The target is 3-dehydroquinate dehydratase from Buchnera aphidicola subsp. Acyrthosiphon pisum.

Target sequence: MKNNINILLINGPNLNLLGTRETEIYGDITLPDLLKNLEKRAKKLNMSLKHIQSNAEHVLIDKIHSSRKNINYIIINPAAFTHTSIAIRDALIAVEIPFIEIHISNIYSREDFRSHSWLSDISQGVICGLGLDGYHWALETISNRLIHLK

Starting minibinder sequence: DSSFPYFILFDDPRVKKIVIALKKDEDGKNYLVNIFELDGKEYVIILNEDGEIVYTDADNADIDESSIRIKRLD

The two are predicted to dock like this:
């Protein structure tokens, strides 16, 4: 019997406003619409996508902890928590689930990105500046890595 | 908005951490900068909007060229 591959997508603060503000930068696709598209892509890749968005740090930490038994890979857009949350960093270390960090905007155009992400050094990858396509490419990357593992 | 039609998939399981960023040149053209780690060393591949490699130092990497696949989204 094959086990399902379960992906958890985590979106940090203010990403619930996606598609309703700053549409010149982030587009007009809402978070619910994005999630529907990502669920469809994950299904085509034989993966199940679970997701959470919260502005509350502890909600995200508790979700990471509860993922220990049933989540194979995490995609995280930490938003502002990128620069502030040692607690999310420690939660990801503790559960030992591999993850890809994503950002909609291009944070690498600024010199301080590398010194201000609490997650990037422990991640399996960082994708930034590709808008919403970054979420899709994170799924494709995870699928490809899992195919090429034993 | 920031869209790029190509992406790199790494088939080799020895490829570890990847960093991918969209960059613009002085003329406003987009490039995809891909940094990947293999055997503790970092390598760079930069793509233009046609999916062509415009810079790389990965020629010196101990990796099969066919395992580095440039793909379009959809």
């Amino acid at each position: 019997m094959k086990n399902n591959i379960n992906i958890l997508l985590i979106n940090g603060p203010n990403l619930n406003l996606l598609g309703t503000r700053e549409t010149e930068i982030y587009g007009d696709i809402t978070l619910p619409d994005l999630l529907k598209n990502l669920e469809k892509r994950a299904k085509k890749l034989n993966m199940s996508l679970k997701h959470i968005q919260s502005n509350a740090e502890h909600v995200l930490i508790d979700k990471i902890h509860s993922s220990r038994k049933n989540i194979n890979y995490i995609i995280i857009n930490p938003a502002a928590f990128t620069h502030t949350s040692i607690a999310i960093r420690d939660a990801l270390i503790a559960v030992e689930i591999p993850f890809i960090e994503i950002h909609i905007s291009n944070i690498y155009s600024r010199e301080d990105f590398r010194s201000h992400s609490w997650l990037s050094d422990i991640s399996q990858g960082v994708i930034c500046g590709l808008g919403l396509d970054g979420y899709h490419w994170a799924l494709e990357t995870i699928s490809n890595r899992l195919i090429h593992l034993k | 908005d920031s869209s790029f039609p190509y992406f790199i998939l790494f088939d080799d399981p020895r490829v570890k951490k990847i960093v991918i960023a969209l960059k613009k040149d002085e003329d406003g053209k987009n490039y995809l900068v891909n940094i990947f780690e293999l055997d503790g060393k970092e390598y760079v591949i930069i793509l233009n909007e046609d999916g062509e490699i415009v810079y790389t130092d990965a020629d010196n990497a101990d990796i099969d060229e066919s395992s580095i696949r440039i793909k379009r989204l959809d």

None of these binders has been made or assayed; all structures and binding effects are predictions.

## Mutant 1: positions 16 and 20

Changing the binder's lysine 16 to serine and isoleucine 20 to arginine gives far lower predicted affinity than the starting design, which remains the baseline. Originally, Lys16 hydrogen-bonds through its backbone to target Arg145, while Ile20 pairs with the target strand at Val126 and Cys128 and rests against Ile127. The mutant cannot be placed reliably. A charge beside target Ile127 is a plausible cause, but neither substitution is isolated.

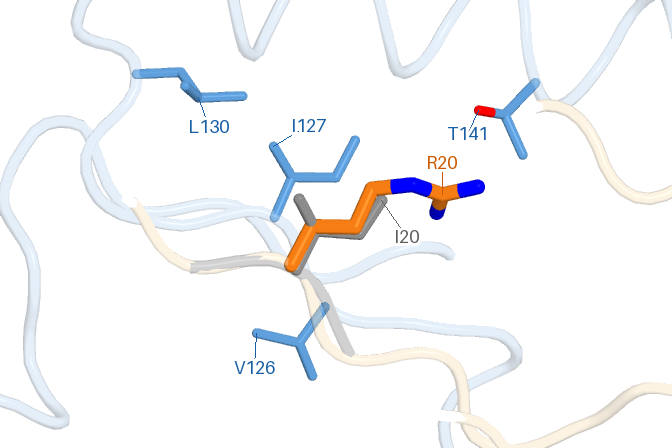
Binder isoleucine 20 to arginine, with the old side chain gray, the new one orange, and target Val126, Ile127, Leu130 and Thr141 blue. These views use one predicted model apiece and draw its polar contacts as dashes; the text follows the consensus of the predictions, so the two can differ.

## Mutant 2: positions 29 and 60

PROBLEM REQUIREMENTS:
Write out exactly the lines running from the one with "Changing the binder's" through the end of the material, both ends included, while leaving the pictures out.

SOLUTION:
Changing the binder's lysine 16 to serine and isoleucine 20 to arginine gives far lower predicted affinity than the starting design, which remains the baseline. Originally, Lys16 hydrogen-bonds through its backbone to target Arg145, while Ile20 pairs with the target strand at Val126 and Cys128 and rests against Ile127. The mutant cannot be placed reliably. A charge beside target Ile127 is a plausible cause, but neither substitution is isolated.

Binder isoleucine 20 to arginine, with the old side chain gray, the new one orange, and target Val126, Ile127, Leu130 and Thr141 blue. These views use one predicted model apiece and draw its polar contacts as dashes; the text follows the consensus of the predictions, so the two can differ.

## Mutant 2: positions 29 and 60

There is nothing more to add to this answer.